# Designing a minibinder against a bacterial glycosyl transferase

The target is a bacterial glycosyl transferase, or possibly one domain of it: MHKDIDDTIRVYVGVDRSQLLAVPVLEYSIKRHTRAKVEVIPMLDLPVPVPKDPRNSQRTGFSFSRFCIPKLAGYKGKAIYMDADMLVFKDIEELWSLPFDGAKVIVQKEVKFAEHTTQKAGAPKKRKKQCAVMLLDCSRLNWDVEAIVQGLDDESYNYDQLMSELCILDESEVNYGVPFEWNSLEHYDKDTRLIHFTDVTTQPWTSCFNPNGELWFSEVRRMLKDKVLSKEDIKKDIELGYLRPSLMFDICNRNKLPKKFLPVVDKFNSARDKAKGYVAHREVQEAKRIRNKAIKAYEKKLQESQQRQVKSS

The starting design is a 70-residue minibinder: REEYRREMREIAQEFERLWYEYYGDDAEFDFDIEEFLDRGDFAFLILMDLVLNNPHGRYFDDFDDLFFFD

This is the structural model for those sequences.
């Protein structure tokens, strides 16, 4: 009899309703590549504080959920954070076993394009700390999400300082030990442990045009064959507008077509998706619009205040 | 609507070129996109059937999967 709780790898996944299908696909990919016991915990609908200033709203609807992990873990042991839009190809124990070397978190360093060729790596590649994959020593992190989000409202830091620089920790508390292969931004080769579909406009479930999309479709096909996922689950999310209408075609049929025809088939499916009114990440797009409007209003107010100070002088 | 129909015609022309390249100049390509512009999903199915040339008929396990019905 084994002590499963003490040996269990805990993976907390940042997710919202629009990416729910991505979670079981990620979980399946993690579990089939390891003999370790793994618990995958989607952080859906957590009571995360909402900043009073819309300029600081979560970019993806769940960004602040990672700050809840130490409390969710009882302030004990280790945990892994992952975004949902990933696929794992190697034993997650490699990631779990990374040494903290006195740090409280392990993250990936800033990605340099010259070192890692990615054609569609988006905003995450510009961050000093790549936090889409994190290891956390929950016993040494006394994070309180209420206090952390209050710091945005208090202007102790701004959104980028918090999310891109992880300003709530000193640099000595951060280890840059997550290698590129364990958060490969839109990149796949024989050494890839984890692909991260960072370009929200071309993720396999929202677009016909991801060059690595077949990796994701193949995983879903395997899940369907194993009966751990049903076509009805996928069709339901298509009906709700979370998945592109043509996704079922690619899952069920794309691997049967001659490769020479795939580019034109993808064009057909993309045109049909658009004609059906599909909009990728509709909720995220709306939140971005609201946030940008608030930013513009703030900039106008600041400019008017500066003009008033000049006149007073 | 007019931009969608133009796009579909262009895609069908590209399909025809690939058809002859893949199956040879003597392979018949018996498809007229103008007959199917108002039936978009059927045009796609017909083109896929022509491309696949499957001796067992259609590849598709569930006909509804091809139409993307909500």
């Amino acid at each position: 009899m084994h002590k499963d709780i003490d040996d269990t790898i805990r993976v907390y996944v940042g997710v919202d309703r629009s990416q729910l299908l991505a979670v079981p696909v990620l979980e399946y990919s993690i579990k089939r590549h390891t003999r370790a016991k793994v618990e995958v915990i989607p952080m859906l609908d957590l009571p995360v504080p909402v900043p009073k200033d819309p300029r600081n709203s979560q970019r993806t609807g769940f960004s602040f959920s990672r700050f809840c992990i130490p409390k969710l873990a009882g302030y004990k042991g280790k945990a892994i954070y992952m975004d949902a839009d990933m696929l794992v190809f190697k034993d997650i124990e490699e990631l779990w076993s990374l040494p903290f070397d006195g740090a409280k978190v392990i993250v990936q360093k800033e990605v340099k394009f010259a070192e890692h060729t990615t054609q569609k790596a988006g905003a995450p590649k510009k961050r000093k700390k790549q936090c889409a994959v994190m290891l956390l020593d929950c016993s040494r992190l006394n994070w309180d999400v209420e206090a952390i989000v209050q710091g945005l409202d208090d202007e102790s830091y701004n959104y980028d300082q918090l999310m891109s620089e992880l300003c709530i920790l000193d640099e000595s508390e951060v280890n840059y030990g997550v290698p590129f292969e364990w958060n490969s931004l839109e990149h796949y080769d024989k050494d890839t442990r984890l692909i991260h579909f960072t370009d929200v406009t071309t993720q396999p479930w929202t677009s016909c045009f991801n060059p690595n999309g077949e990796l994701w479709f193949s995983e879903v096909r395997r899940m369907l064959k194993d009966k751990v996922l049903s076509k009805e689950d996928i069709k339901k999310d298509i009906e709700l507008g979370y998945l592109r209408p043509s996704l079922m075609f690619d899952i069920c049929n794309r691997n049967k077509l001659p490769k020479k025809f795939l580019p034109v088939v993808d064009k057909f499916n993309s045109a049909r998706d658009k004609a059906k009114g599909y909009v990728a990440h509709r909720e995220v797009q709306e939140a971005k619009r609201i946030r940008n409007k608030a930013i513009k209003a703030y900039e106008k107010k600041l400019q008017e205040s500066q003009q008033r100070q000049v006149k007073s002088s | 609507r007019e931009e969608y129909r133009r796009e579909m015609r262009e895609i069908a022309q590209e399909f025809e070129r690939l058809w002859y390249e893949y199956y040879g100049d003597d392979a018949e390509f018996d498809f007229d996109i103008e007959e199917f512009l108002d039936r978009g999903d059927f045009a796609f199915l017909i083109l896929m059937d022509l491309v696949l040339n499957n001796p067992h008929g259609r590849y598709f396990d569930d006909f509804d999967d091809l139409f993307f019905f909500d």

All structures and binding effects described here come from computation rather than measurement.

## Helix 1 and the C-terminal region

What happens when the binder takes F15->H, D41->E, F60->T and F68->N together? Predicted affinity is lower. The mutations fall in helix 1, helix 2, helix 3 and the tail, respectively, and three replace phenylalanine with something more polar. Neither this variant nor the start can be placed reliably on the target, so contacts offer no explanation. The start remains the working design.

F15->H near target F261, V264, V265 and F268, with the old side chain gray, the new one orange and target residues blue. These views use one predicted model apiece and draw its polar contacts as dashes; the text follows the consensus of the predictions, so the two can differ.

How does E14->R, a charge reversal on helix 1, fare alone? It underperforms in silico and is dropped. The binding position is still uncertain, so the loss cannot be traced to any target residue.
==
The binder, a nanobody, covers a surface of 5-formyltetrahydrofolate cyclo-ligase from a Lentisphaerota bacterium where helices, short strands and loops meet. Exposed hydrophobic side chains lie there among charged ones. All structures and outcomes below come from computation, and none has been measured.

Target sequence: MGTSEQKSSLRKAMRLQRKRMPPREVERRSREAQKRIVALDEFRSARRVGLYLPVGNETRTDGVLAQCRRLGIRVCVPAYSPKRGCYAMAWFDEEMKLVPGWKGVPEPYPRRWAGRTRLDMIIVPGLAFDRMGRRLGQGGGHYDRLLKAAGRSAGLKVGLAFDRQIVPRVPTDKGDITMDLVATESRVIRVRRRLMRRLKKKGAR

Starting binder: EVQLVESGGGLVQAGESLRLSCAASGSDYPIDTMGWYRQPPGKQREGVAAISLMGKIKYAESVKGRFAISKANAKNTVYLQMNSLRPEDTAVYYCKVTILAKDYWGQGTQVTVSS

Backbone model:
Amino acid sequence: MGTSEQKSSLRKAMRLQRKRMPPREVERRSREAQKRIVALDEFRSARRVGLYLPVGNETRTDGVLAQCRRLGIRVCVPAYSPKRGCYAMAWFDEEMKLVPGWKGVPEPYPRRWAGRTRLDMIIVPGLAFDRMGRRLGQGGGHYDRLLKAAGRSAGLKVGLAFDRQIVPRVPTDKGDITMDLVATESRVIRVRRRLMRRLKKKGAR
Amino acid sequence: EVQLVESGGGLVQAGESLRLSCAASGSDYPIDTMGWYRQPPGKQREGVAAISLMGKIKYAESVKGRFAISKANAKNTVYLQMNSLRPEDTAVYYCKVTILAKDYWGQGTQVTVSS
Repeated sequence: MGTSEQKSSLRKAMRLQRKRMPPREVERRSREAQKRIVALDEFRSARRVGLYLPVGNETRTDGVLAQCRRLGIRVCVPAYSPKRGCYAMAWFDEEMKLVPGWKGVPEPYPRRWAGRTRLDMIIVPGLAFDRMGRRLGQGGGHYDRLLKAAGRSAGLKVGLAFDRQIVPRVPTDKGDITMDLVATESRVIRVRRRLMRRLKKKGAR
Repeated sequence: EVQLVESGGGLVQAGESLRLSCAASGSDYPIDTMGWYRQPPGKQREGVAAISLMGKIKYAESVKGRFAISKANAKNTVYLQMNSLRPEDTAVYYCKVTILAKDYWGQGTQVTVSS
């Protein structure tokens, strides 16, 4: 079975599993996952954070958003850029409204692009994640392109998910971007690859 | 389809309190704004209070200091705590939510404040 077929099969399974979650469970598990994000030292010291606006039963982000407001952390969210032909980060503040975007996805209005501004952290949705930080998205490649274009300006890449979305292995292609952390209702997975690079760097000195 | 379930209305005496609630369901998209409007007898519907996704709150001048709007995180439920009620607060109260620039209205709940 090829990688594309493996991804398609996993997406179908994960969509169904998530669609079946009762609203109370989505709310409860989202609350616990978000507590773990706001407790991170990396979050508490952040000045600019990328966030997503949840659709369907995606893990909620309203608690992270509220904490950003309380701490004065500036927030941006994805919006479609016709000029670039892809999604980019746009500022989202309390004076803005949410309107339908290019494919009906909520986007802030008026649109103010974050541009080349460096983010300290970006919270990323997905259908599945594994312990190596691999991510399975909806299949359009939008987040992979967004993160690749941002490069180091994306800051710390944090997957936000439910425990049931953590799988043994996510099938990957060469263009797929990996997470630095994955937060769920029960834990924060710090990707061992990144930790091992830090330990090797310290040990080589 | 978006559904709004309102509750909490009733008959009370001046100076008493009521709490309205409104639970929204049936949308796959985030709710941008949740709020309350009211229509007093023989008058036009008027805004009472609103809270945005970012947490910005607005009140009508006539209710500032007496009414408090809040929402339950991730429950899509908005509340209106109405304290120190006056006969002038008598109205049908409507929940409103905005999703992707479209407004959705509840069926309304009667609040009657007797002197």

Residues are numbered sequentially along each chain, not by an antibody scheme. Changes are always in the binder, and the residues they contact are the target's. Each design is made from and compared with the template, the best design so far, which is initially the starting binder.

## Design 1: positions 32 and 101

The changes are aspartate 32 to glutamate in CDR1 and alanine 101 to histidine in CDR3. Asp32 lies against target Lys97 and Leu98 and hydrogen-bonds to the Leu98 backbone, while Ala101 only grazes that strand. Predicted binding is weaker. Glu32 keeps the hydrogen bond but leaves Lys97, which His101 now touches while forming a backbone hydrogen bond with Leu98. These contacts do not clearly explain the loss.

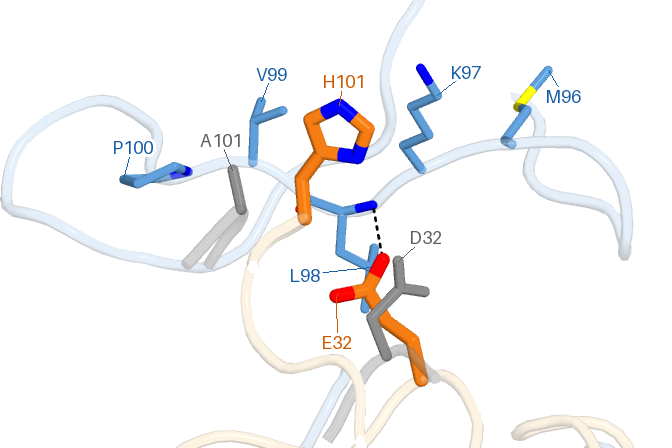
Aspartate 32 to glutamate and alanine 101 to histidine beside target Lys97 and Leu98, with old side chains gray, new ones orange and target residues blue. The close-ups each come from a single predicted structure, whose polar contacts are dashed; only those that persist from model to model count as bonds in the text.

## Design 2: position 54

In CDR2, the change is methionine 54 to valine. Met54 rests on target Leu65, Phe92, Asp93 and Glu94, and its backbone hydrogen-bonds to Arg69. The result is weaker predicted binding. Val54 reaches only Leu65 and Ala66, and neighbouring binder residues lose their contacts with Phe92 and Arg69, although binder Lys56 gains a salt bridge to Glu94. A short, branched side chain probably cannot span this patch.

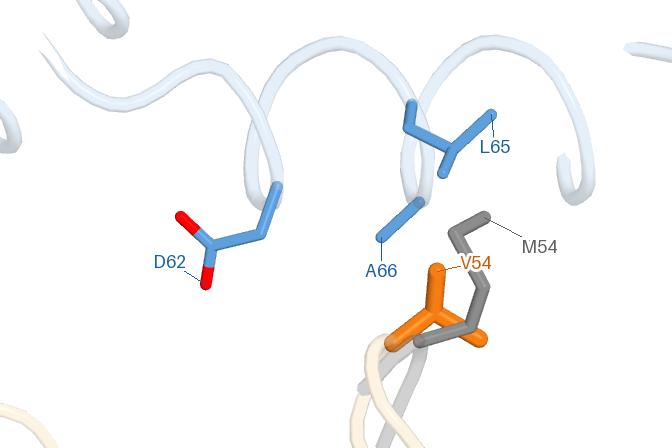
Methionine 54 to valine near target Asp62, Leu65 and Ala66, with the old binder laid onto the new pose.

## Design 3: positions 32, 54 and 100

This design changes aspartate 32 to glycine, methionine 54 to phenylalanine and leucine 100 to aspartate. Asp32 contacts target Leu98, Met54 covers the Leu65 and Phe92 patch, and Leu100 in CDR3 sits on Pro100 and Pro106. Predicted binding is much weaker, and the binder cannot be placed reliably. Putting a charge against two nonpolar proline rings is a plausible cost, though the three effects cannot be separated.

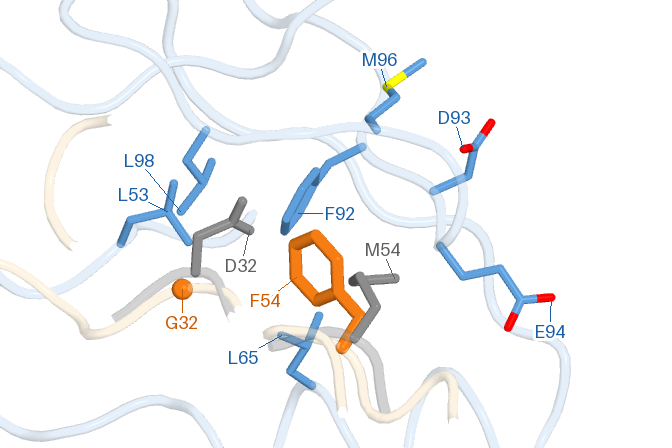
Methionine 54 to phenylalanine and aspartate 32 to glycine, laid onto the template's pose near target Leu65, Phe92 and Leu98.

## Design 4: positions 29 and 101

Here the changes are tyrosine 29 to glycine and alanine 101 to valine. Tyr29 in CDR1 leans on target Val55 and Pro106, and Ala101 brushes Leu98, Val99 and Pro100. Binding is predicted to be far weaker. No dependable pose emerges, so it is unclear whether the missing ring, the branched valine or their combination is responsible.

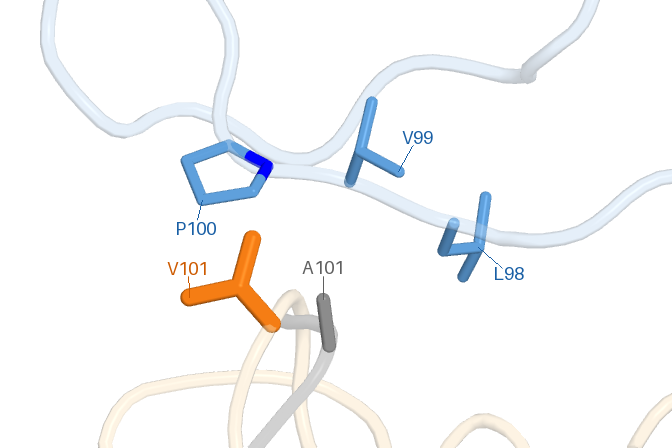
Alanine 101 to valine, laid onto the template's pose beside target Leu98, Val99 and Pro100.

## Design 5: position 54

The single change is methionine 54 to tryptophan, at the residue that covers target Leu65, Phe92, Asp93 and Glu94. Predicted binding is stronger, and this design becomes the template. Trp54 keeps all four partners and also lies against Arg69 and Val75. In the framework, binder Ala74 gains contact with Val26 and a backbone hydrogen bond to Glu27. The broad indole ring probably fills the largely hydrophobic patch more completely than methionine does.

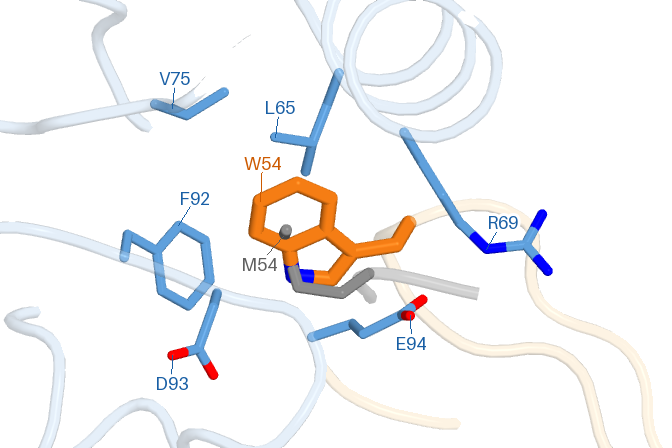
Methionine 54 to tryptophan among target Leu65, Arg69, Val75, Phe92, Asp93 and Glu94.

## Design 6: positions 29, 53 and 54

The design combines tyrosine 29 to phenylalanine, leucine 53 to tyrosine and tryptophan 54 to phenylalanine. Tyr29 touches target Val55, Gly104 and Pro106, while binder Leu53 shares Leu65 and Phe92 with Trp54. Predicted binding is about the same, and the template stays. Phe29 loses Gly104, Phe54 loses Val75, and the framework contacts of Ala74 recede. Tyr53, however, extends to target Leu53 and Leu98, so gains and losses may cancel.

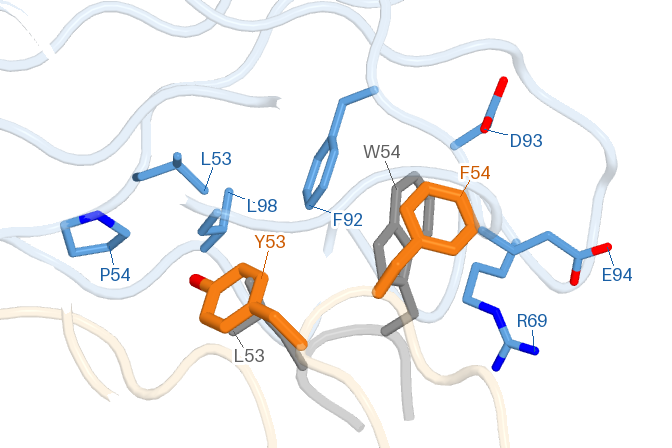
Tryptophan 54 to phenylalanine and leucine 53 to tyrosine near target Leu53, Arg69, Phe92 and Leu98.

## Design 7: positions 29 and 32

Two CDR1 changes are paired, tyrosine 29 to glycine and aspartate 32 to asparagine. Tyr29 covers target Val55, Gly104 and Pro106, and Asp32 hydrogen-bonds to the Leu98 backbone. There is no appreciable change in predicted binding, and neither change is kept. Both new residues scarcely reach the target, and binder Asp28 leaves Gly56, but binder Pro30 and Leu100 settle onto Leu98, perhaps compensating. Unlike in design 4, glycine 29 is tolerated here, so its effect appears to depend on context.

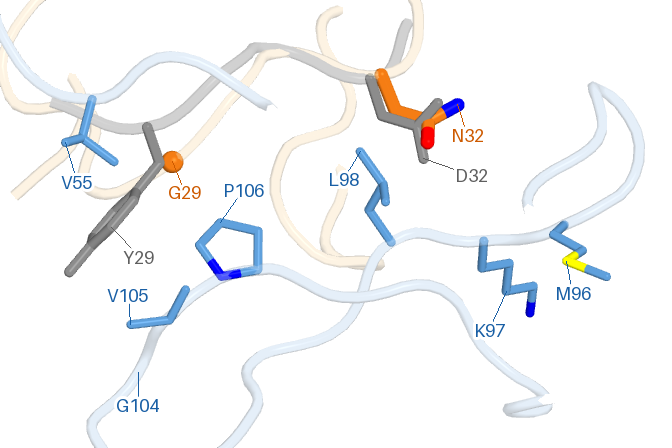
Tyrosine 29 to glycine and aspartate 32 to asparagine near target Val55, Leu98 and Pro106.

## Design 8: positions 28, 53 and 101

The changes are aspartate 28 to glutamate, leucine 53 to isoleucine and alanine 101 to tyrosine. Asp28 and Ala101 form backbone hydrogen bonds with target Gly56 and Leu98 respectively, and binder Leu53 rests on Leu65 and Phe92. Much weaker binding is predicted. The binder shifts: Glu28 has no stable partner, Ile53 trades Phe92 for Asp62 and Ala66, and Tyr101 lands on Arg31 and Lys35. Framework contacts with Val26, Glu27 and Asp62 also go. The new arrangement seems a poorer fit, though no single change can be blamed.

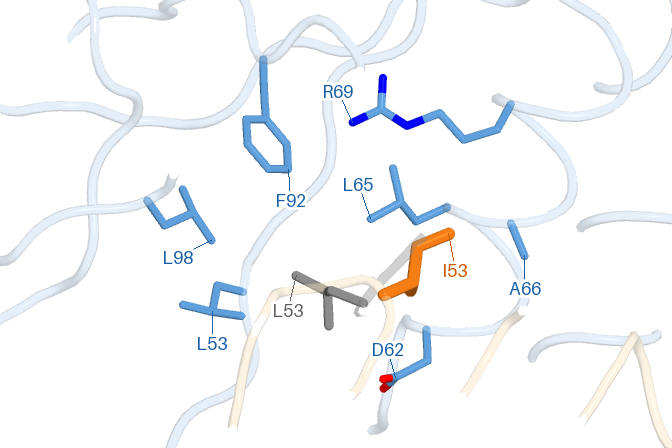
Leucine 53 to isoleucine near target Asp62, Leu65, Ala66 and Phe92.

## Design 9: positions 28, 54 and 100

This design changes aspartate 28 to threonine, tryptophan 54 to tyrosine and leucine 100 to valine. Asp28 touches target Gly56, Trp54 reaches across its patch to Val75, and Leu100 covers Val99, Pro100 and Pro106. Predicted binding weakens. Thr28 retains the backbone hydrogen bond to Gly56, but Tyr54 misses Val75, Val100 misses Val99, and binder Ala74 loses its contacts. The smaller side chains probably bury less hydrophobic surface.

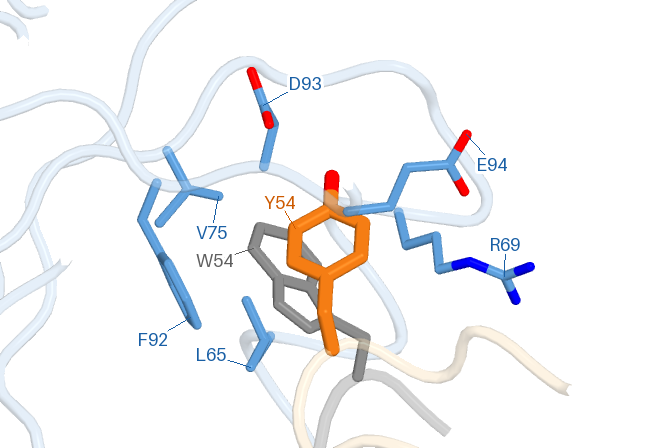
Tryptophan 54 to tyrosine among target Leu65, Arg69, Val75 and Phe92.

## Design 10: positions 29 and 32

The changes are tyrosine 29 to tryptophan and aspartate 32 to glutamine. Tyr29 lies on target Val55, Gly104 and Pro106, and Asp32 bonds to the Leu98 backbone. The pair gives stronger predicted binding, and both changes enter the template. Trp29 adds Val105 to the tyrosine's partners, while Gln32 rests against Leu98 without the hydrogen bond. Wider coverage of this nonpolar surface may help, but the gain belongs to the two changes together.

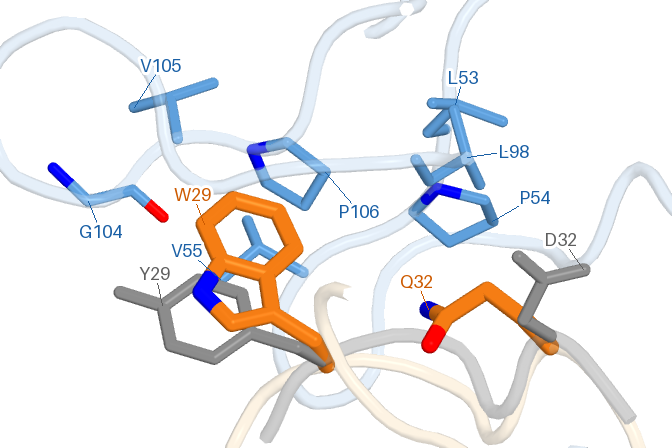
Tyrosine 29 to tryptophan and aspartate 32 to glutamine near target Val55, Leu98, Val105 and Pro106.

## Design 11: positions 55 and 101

EXERCISE DETAILS ::
Collect every line from the records above that contains the word "laid".

EXPECTED OUTPUT ::
Methionine 54 to valine near target Asp62, Leu65 and Ala66, with the old binder laid onto the new pose.
Methionine 54 to phenylalanine and aspartate 32 to glycine, laid onto the template's pose near target Leu65, Phe92 and Leu98.
Alanine 101 to valine, laid onto the template's pose beside target Leu98, Val99 and Pro100.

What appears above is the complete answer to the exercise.